AlphaZero was told nothing other than the rules of the game then it set off playing millions of games against itself. I think that’s why they called it “zero” as it began with no prior knowledge. Its style of play is alien and it makes moves humans wouldn’t normally consider good play but it keeps winning.

@gorillapaws , But what input is being weighted and how does the computer know what is should look at?

It extensively uses reinforcement learning. Specifically, the Monte Carlo Tree search. I believe there must be temporal-distance methods as well. That’s a fancy way of saying it has no model but it builds experience playing against itself.

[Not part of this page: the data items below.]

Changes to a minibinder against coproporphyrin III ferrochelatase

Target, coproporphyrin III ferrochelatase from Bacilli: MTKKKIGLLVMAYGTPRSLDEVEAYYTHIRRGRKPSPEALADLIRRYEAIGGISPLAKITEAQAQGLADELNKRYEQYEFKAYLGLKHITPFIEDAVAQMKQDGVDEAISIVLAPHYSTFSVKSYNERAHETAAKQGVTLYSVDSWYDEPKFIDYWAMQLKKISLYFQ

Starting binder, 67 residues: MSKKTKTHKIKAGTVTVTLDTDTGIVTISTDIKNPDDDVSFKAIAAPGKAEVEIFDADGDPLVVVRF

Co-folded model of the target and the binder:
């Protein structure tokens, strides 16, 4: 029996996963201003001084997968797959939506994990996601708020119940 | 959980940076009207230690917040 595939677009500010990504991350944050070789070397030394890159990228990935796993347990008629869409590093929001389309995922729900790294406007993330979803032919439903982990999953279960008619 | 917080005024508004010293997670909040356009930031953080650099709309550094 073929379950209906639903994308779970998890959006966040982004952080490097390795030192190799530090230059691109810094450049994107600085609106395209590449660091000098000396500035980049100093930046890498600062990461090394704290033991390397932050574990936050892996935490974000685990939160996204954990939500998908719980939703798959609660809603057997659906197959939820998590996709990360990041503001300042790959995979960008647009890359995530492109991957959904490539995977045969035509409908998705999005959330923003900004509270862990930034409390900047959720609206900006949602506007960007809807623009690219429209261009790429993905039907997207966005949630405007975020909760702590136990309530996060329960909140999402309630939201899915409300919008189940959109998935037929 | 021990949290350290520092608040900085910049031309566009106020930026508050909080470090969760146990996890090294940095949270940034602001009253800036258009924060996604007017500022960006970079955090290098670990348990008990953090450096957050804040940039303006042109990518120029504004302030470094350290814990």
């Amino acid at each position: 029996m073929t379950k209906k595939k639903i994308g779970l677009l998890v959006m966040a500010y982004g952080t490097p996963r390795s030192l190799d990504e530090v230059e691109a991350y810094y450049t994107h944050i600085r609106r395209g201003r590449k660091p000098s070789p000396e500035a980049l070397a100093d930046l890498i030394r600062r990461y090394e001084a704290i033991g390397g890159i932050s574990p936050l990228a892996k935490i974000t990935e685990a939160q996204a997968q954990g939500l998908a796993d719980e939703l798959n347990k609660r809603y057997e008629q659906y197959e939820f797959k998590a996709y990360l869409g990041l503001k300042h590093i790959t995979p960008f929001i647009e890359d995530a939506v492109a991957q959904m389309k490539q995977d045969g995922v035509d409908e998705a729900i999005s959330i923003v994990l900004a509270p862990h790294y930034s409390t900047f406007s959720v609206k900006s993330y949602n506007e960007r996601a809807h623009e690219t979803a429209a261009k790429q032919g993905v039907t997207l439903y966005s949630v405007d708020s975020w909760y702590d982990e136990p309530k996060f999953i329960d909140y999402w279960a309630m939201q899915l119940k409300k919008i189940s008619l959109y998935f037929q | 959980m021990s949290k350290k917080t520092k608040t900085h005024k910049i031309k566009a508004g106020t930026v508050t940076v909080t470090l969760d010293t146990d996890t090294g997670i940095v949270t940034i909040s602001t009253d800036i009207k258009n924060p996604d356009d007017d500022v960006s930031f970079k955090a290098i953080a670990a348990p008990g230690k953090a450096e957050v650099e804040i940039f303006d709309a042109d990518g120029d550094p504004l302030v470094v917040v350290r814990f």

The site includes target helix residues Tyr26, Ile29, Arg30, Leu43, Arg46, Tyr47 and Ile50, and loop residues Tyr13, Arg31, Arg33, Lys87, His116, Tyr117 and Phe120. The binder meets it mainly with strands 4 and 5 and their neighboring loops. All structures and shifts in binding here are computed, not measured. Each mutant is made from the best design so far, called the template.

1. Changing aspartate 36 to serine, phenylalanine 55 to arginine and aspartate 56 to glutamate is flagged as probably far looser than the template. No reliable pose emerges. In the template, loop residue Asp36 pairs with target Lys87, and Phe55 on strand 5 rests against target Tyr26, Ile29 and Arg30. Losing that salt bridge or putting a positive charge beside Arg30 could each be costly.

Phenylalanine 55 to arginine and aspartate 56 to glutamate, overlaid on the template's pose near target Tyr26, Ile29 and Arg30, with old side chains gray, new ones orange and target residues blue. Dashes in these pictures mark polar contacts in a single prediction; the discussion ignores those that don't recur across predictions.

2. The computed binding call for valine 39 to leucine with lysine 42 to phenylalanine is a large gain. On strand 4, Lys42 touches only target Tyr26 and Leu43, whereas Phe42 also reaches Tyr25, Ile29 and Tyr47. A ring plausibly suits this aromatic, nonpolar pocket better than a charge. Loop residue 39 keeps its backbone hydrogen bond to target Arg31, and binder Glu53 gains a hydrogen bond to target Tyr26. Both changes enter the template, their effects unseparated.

The inputs are probably the position of the pieces on the board. These get fed to the “hidden nodes” which apply their individual biases and weights to the input values. These values get passed into activation functions. The neuron then passes its output from its activation function to the next layer of connected neurons as one of their respective inputs. Each of those neurons aggregate their input values, apply their respective weights and biases and then pass the results into its activation function. The output of this neuron’s activation function is then passed on to the next connected neurons until they eventually reach output neurons that instruct the computer which move to make. Once the move is made, a function is run to evaluate how good the move was. Then the result is “backpropogated” through the neurons to solve for what the appropriate weights/balances ought to have been to get the correct result (basic algebra).

After millions of games, the weights and biases begin to get honed to the ideal values for the use-case they’re being trained on. Those are the values being stored in a neural network.

Each input neuron has to have an associated numerical value which gets multiplied by a varying weight. What are these numerical input values?

@LostInParadise I think you’d have each piece assigned a number, pawn = 0, knight = 1, etc. Each board position could be a number, and the color of the piece could be represented as a number as well. Remember that a node can have many inputs.

Maybe it is something like that, but if the computer is not given any information, then it would have to assign a value of 1 to each of its pieces and adjust the weights as it plays, so that the weights of the stronger pieces would increase.

If I remember correctly, Alphazero, unlike conventional chess engines, does not assign assign hard values to each type of piece. The internal value of each piece emerges from the tactical usefulness of each piece, that it figured out during self play.

@LostInParadise ”...then it would have to assign a value of 1 to each of its pieces and adjust the weights as it plays, so that the weights of the stronger pieces would increase.”

Kind of. They may be using a value for each piece in the evaluation function (at the end of the turn) to determine if the output was a good or bad move (to backpropogate new values), but there’s nowhere in the matrix of neurons where it states a pawn is worth 1 point, and this makes sense since a pawn 1 square away from the last row is much more valuable for example. Likewise a queen blocked into a space isn’t nearly as valuable as a pawn that could force a checkmate.

I found this article describing the architecture of the neural network for the Stockfish chess engine (there are some good diagrams here as well). It’s pretty complex stuff (I don’t fully understand it), and may not make sense without a better general understanding of how neural networks work, but I suspect you would be able to follow the general idea of how they structure the inputs and nodes.